Speaker:
Jing Tao, Brookhaven National Laboratory

Abstract:
Understanding the structural origin of materials’ functionality is often challenging to obtain via equilibrium states but promising to unveil through the observation of non-equilibrium processes. The successful development of femtosecond laser systems and pump-probe techniques in the past three decades has enabled us to probe ultrafast dynamics in a variety of materials. Particularly, taking advantages of strong interaction with matter during scattering, ultrafast electron diffraction (UED) technique provides unique opportunities to study the non-equilibrium dynamics. In this talk, we will demonstrate a few UED projects to address the intriguing coupling between electronic degrees of freedom and lattice in quantum materials. One of the projects is the exploration of structural dynamics in superionic Cu2S nanomaterials. Through a structural phase transition in Cu2S, we followed the transient states along the transition pathway and identified distinct time scales for crystal symmetry change and lattice expansion.

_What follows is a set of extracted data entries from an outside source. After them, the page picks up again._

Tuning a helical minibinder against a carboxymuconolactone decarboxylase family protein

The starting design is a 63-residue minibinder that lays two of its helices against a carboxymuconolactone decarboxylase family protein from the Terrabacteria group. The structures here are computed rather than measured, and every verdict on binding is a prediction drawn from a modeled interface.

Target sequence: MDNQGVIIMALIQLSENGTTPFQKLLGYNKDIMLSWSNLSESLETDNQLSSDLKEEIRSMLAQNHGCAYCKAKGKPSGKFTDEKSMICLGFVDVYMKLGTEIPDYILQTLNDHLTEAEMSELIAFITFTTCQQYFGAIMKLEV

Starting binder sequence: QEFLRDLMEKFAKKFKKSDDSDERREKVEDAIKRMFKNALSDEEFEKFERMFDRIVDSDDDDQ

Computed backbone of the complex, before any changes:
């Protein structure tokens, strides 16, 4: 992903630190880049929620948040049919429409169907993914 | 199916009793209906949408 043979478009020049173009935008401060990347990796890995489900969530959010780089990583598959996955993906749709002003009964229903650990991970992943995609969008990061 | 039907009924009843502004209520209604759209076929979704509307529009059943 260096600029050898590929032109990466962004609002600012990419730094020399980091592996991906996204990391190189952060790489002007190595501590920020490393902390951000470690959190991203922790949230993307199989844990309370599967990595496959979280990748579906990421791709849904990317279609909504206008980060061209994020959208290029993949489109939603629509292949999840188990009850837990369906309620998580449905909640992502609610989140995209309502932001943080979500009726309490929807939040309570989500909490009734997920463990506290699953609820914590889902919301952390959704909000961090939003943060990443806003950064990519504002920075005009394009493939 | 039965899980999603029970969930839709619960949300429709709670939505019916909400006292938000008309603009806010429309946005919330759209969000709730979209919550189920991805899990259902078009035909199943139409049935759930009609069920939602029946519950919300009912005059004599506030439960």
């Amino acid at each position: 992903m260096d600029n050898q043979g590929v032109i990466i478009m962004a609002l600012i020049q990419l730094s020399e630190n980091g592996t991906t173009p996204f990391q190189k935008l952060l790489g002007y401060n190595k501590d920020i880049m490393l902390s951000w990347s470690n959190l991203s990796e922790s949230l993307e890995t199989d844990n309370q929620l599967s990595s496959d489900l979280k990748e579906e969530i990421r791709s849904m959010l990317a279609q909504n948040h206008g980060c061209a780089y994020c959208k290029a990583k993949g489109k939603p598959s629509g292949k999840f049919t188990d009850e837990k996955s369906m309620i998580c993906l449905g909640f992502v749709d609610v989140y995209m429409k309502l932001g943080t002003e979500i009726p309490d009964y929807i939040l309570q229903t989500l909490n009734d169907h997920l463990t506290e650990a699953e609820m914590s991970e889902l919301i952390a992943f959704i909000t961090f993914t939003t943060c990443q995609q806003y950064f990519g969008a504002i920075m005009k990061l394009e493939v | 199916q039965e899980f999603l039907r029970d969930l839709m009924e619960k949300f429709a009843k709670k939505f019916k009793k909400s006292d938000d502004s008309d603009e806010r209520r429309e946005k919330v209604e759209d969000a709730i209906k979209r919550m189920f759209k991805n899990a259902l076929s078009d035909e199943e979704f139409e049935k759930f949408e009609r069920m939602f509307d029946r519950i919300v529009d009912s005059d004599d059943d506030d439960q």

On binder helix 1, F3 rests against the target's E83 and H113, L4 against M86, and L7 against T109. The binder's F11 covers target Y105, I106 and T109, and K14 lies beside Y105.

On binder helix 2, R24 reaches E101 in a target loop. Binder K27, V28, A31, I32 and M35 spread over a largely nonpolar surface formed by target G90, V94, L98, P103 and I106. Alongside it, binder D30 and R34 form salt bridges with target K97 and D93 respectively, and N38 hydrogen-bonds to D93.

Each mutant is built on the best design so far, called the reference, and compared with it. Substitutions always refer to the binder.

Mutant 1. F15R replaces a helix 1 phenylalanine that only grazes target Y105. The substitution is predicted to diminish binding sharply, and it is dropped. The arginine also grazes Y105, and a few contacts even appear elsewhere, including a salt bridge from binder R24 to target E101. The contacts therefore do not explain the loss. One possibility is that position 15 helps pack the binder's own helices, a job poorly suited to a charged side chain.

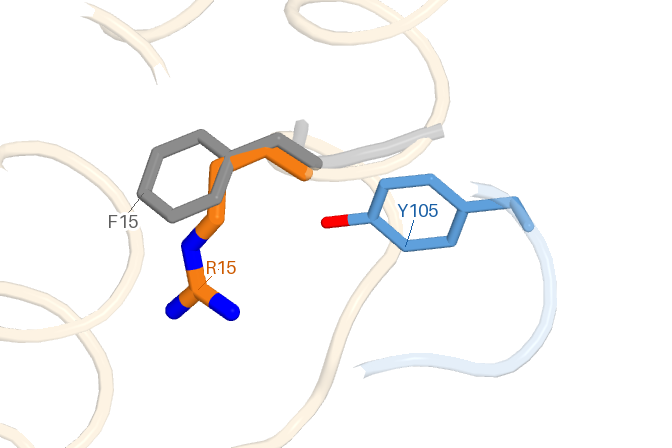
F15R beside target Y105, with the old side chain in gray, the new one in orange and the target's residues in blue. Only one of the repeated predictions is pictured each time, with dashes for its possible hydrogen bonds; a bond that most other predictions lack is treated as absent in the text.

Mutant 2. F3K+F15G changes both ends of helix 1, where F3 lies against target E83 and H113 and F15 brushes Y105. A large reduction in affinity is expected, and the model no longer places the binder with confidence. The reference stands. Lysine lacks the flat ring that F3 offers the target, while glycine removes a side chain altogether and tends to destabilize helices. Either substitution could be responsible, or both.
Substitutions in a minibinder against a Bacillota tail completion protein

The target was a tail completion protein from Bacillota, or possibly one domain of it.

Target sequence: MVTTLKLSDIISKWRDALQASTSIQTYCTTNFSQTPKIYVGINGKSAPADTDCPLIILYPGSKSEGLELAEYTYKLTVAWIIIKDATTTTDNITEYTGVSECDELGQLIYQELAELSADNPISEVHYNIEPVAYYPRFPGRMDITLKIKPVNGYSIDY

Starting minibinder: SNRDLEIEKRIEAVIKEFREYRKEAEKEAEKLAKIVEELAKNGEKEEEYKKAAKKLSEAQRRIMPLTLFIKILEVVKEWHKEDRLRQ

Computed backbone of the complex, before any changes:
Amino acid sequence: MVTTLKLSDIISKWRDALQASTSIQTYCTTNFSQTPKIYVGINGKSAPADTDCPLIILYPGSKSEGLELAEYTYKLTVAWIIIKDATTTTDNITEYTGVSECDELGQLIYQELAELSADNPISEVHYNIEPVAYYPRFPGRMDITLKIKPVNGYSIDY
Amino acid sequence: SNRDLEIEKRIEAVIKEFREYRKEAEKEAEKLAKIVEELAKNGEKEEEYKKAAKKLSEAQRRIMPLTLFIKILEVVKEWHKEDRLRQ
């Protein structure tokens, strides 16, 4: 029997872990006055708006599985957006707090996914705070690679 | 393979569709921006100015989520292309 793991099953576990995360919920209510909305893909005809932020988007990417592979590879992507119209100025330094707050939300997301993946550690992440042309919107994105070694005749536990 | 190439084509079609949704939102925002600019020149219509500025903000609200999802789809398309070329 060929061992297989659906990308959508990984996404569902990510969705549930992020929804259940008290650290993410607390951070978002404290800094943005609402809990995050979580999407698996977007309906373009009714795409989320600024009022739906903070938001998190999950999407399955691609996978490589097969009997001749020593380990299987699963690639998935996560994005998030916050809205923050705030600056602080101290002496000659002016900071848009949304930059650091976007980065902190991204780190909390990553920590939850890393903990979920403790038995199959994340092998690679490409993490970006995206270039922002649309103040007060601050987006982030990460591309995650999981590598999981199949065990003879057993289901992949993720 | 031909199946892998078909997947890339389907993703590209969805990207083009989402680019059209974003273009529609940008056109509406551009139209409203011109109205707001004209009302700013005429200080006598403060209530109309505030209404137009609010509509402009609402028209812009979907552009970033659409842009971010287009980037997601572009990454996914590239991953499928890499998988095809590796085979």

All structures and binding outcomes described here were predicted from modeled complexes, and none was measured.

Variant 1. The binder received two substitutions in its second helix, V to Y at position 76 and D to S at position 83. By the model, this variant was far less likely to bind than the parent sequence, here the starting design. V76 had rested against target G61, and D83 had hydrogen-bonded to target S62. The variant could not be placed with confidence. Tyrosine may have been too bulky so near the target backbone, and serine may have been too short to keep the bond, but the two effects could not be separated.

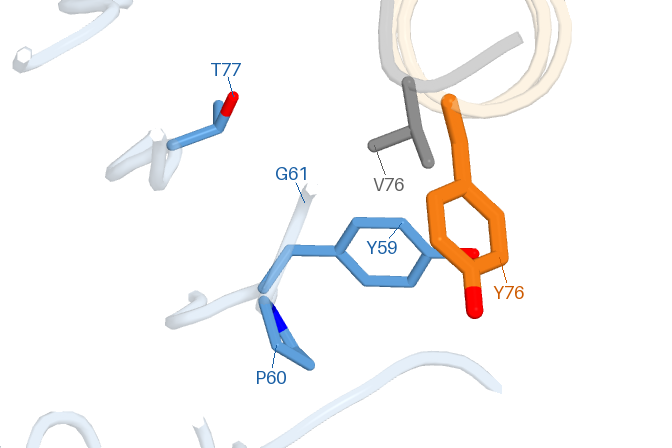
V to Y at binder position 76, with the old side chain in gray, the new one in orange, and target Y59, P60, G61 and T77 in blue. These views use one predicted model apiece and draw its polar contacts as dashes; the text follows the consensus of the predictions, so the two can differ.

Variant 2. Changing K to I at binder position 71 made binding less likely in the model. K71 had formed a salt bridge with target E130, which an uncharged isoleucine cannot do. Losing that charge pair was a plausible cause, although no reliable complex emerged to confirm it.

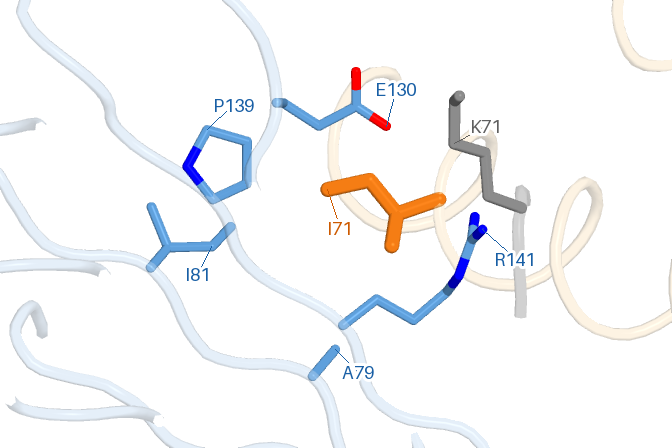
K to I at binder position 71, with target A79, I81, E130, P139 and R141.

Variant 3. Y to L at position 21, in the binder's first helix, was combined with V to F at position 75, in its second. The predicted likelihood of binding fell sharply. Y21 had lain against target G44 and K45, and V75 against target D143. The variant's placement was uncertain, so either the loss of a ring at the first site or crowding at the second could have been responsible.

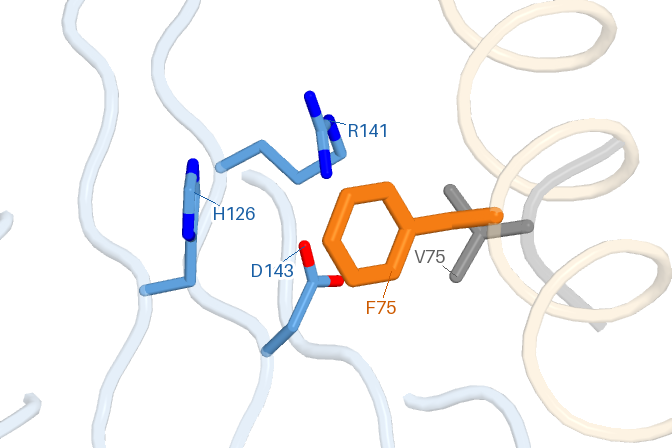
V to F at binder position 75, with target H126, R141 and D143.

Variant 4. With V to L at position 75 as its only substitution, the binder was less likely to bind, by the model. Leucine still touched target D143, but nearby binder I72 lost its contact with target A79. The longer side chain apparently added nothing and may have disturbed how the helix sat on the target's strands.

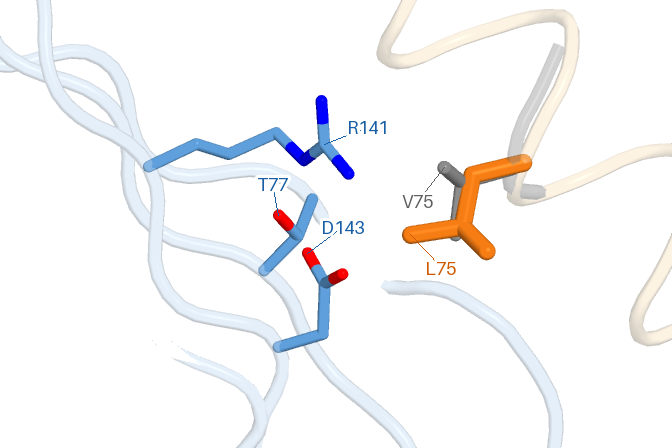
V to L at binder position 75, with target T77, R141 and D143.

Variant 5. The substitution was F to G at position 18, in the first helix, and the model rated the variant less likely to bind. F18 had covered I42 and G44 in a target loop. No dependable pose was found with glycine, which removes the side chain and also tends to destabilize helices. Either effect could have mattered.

Based on the UED observations, we argue that the mechanism of the structural phase transition in Cu2S is dominated by electron-phonon coupling [1, 2]. In addition, we will show crystal refinement work using UED results during the pump-probe processes in a 1T-TaSeTe single-crystal sample to understand charge-density-wave (CDW) formation mechanism and charge-lattice interaction in this material.

References:
[1]. J. Tao et al., “Reversible structure manipulation by tuning carrier concentration in metastable Cu2S”, PNAS 114, 9832 (2017).
[2]. J. Li et al., “Probing the pathway of an ultrafast structural phase transition to illuminate the transition mechanism in Cu2S”, Appl. Phys. Lett. 113, 041904 (2018).